Whether that is a blessing or a curse depends on your confidence that Kenya can put this swelling new generation of youth to work.

At a meeting last week of the East Africa Association, Kenya’s biggest business boosters, confidence did not run high.

Some noted a startling new report from Standard Bank of South Africa, suggesting that a whopping 83 per cent of Kenyans live below the official $1.25 a day poverty line.

The country’s small middle class may be growing, it concluded, but the operative word is “small” — only four per cent of the population, compared to Angola at 29 per cent and Zambia at 10 per cent.

The latest UN Human Development Report highlighted the breadth of this national income gap. The richest 20 per cent of Kenyans enjoyed incomes 11 times higher than the poorest quintile.
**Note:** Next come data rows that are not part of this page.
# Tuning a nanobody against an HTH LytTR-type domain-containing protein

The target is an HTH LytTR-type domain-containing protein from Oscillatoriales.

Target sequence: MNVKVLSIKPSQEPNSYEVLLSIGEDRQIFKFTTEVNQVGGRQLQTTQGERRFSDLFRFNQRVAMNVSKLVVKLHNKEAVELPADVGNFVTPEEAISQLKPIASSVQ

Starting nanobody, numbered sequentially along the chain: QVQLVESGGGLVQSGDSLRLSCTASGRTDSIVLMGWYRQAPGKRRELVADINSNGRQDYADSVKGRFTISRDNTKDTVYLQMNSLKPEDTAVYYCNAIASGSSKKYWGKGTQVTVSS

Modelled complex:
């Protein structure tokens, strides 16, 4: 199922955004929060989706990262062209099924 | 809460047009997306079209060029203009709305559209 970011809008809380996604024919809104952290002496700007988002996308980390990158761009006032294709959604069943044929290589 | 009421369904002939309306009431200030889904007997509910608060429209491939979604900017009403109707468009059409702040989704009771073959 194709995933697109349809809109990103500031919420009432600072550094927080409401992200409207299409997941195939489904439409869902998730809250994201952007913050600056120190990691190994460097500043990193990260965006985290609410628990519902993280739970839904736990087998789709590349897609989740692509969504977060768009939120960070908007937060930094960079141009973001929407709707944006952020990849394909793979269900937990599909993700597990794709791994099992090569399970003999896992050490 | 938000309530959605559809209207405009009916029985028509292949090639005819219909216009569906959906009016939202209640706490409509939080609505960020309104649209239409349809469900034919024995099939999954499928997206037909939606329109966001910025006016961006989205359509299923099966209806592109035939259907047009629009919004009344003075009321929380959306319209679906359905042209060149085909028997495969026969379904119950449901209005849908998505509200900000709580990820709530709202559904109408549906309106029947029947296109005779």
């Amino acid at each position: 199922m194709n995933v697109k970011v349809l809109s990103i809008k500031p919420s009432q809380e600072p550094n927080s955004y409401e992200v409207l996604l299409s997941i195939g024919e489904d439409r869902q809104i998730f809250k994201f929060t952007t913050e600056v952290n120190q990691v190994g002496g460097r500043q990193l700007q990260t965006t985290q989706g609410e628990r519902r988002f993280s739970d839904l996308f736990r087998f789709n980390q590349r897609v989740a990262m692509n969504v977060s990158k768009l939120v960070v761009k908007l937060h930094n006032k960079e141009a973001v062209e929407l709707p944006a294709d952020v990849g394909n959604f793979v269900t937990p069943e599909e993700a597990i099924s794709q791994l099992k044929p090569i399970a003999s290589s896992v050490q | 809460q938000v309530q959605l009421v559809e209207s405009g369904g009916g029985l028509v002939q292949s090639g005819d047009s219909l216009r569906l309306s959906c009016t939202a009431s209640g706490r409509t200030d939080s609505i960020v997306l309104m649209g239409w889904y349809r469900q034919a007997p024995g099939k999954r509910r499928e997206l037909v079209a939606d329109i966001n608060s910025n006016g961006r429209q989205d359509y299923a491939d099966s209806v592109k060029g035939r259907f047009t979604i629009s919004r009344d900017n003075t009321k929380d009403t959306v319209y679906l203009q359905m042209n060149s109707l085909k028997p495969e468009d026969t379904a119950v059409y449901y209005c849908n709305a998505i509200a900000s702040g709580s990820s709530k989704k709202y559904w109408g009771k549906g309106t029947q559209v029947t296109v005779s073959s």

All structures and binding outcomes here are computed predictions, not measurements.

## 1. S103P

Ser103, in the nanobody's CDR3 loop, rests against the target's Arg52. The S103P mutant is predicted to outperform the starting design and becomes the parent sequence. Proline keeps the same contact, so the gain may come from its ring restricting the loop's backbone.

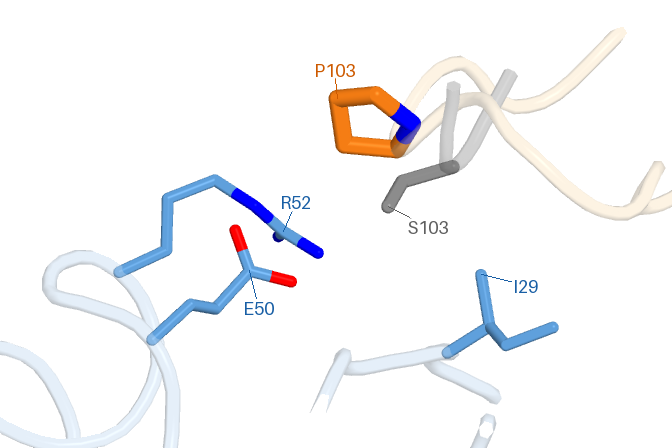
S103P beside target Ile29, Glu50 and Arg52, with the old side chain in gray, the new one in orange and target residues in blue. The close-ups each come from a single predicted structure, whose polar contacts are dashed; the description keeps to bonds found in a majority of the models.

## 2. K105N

Nervous talk of economic fundamentals did not improve the mood. Thanks to Al-Shabaab, tourism on the Mombasa coast is at death’s door.

Thanks as well to drought and disease, maize production is down sharply and food stocks are low.

Add in a looming trade war with Europe, uncertainties over devolution, political insecurity, and the rise of official corruption, and some might reasonably conclude that Kenya is sliding off the rails.

GRAIN OF SALT

Fortunately, not everything you read in economic reports is true. Consider Nairobi’s dismal standing in urban livability.

According to the ranksters, London also counts among the world’s least livable cities.

By contrast, the capital of the American rust belt, Detroit, was deemed a better place to live than either of these global capitals.

Really? Sorry, Detroit, but I defy anyone who has been there to choose Motown over our town. Bottom line: Read your economic studies with a grain of salt.

Michael Meyer is dean of the Graduate School of Media and Communications at Aga Khan University in Nairobi.